白小生躺在地上忽然皺了皺鼻子,仰望天空說道:“咦?我剛念叨了一句,怎么忽然感覺有酒肉味傳了過來,這是為何呢?”
門口,向缺見怪不怪,老道嘴角抽搐了半天,才無語的說道:“真他么的是一脈相承啊”
白小生和寧海塵忽然撲楞一下從地上躍了起來,看見向缺頓時一個激靈:“哎?古井觀的道友么”
向缺晃了晃手里的幾瓶酒和熟食說道:“別來無恙否?”
“唰,唰”寧海塵邁著小碎步一溜小跑的贏了過來,眉開眼笑的就接過了他手里的東西,說道:“你看,來就來吧,客氣個什么,怎么還帶東西了呢”

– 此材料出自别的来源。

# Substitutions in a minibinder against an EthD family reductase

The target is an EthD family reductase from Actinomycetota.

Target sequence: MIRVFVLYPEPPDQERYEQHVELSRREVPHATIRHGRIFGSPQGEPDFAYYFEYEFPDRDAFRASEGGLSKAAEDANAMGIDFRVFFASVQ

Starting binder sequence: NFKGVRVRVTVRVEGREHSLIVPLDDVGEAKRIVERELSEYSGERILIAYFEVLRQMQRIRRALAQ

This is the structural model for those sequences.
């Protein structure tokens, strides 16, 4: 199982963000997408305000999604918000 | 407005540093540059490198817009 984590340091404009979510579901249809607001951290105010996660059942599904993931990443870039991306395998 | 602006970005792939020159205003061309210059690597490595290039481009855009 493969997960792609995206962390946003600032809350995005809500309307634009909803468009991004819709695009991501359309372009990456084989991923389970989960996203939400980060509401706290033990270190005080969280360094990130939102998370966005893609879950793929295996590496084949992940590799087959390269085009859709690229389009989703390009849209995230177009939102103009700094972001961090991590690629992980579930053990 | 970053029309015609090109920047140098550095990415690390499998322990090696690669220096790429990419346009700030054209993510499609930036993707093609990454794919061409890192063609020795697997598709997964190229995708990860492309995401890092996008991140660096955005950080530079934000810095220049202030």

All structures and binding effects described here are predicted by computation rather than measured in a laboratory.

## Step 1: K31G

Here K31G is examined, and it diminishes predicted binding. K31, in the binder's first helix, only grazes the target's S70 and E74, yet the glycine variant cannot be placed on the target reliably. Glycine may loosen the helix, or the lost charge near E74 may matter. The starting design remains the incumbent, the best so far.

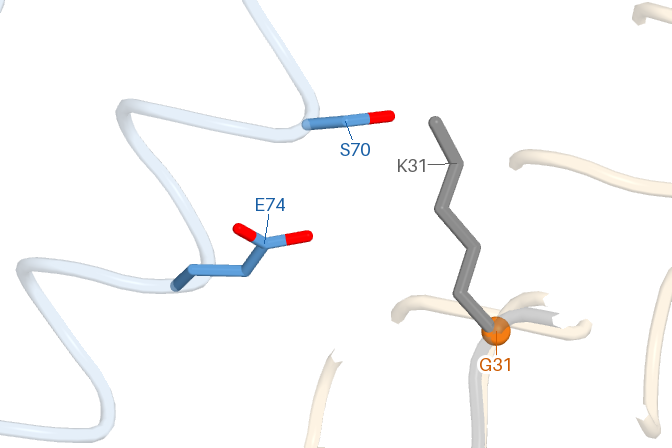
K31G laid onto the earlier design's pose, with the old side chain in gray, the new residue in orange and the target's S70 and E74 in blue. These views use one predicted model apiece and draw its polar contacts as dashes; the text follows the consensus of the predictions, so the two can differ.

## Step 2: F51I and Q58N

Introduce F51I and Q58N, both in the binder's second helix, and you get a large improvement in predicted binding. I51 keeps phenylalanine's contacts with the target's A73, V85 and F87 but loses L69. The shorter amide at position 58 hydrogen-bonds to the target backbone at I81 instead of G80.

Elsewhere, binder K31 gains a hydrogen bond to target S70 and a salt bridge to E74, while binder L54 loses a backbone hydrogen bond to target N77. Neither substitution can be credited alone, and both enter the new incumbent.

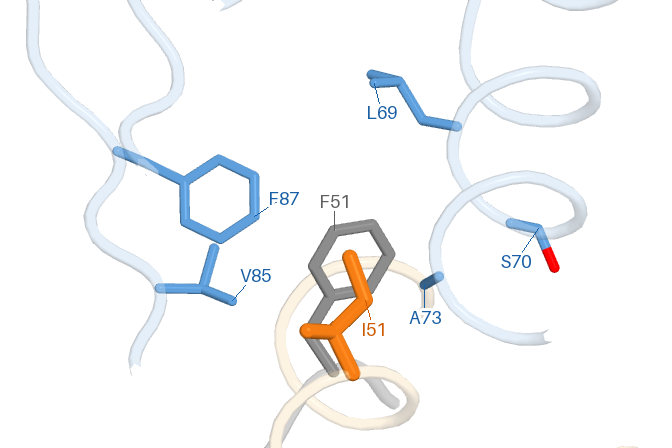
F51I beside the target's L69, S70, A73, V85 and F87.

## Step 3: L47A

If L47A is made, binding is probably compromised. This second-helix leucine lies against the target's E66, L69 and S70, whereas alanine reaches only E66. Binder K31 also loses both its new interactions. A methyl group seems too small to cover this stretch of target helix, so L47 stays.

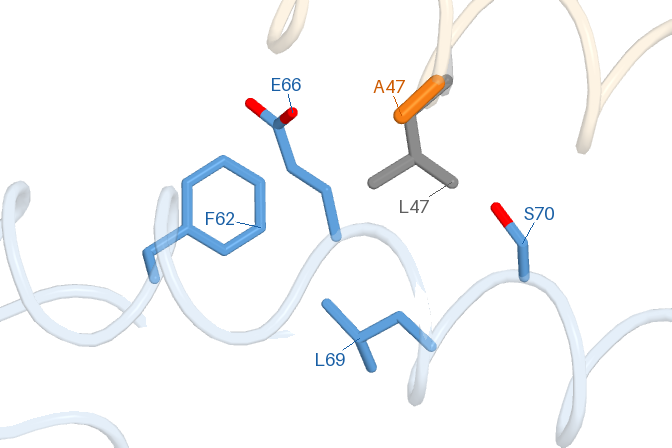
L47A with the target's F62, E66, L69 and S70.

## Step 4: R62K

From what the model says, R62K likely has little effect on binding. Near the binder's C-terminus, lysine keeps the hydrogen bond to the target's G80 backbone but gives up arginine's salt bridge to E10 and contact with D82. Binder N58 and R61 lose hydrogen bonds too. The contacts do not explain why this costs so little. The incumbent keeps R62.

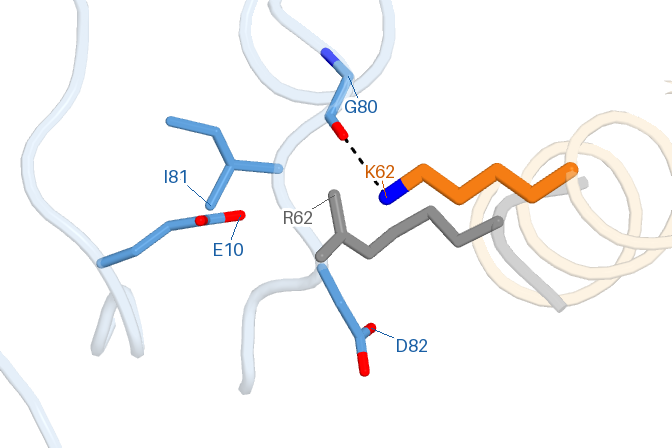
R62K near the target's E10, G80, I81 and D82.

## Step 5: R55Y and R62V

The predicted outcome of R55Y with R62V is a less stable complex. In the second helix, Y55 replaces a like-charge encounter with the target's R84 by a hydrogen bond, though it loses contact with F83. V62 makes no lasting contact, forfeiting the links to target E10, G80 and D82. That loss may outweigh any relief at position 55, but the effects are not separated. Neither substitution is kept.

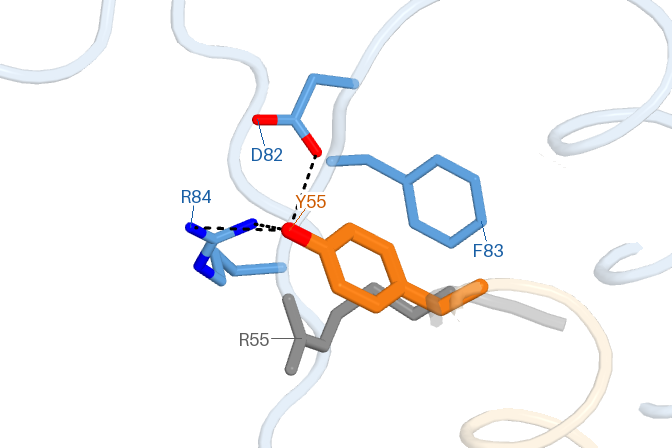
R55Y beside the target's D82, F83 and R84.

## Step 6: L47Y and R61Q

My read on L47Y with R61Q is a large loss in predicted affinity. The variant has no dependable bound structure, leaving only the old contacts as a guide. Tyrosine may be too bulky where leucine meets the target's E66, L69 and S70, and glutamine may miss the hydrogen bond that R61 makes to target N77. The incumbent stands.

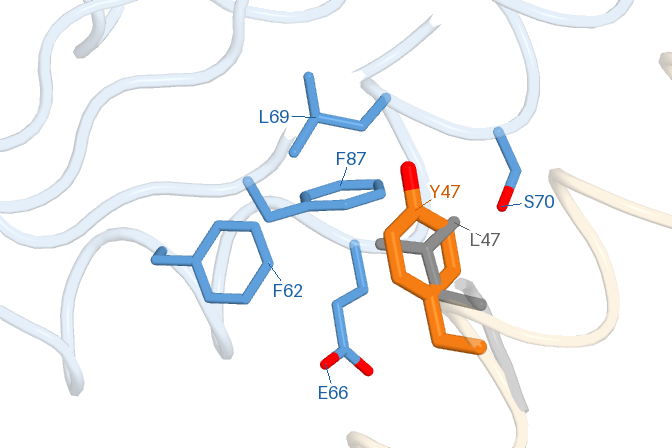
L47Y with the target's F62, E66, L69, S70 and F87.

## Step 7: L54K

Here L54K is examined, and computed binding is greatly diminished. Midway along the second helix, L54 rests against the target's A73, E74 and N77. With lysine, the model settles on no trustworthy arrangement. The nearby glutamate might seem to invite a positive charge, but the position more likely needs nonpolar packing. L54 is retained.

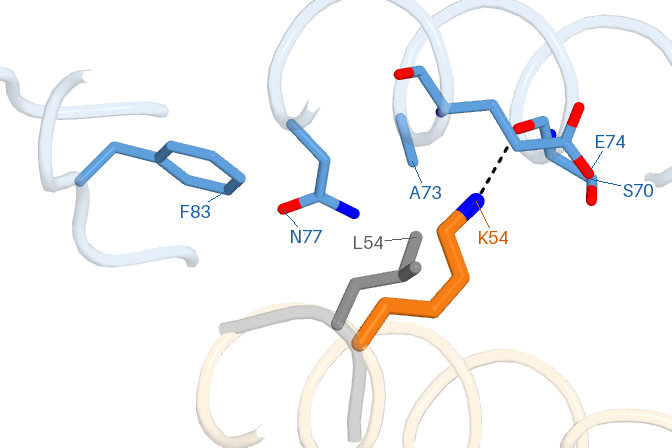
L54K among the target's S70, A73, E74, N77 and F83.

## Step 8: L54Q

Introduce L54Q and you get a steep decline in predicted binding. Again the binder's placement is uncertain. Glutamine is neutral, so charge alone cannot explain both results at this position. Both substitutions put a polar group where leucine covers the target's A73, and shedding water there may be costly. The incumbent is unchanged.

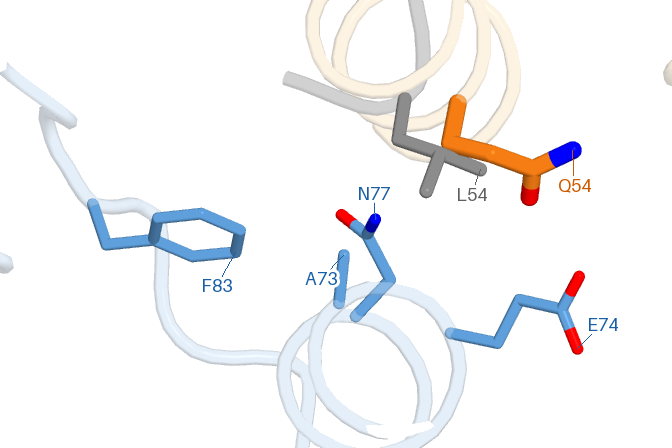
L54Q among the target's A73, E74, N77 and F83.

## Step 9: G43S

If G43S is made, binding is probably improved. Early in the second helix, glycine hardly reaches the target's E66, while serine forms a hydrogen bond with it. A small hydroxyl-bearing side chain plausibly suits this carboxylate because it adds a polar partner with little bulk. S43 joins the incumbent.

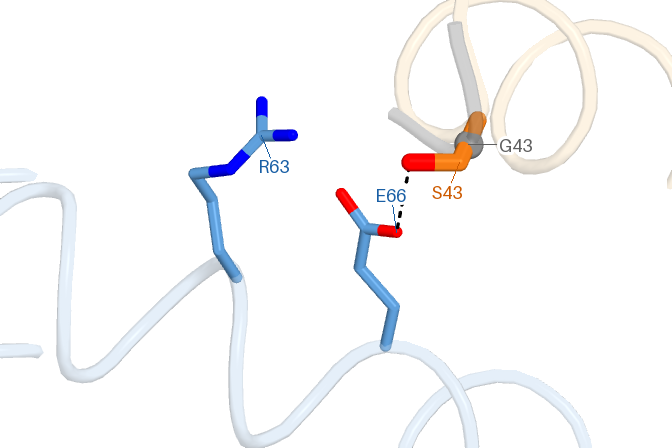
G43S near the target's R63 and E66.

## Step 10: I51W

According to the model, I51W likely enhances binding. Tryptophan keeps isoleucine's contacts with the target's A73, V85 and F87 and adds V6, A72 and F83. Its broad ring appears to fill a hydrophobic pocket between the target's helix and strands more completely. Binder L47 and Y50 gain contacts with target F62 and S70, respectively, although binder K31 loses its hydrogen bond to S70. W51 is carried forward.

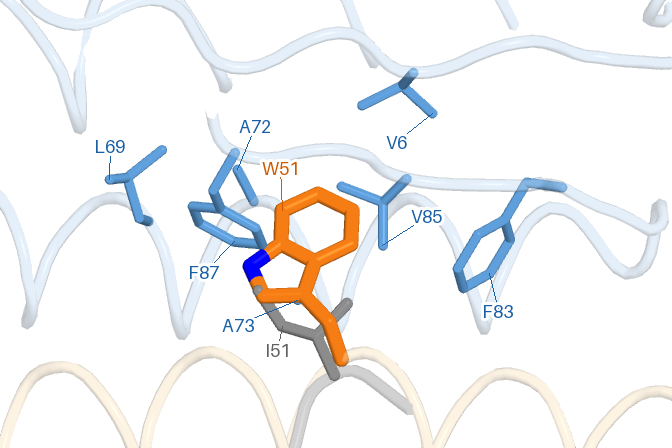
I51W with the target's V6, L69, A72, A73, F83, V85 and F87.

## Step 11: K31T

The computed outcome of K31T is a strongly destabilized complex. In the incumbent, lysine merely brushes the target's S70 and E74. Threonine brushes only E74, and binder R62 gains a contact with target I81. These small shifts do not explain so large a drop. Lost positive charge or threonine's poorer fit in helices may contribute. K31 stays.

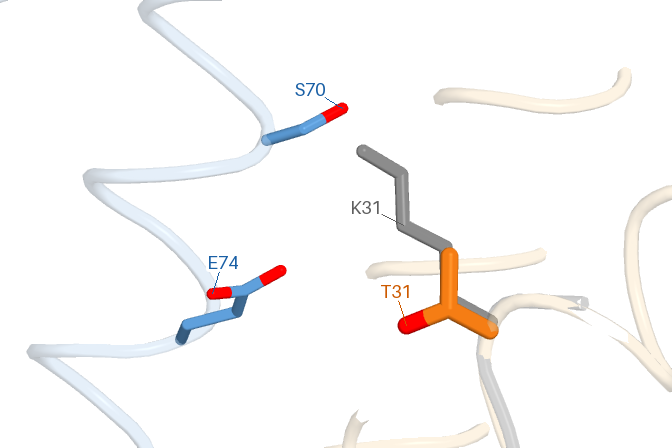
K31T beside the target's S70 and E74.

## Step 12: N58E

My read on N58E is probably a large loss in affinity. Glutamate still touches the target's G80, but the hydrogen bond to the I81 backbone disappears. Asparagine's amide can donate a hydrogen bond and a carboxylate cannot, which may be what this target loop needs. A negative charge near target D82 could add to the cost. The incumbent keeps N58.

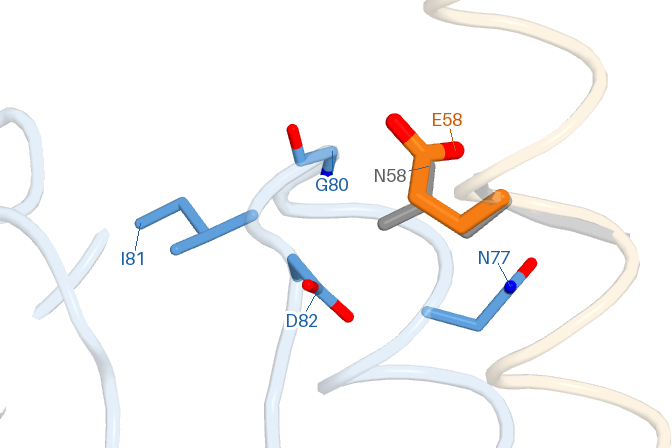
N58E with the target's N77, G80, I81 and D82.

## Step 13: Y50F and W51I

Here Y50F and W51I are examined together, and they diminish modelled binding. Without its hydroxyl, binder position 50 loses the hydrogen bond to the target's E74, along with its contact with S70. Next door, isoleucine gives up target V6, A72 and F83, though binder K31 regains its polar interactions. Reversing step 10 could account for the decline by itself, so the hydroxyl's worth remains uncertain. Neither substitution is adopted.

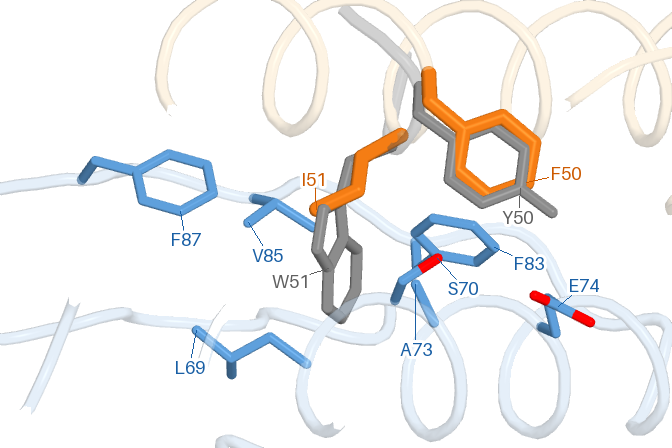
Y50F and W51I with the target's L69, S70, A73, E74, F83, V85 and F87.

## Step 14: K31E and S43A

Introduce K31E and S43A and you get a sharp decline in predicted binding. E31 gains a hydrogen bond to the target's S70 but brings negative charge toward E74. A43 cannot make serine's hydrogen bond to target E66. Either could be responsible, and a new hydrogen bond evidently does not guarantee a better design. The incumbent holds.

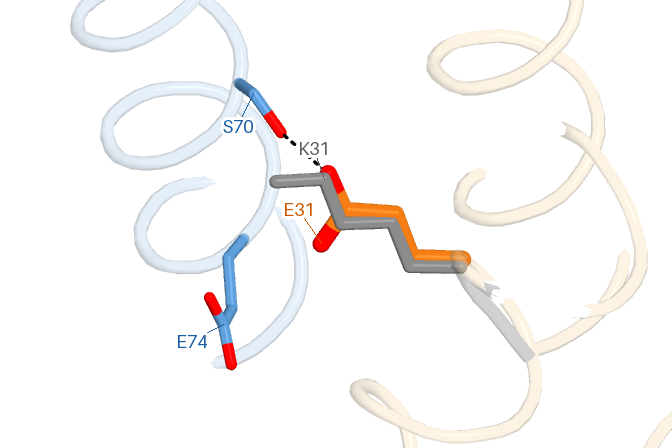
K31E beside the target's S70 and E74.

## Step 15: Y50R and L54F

向缺也抽搐著嘴角,說道:“不帶,我怕我進不了良山道觀的大門”
“哈哈,性情中人,絕對的”寧海塵哼著小曲領著向缺和老道進了道觀,白小生搓著手挺興奮的說道:“這次來良山道觀,道友打算停留幾日啊?”
“一日便走”
“唰”寧海塵和白小生的臉頓時就耷拉到褲襠底下了。
老道背著手閑庭闊步的走向了大殿,大殿內鼾聲如雷,孫長亭留著哈喇子栽倒在蒲團上。
孫長亭這個人,向缺始終沒有看透過,在良山道觀那一月左右的日子里,這老頭一直都是一副混不吝的樣子,吃完睡,睡完吃,然后跟道觀下的老頭們斗個地主,是個典型的夕陽型老人。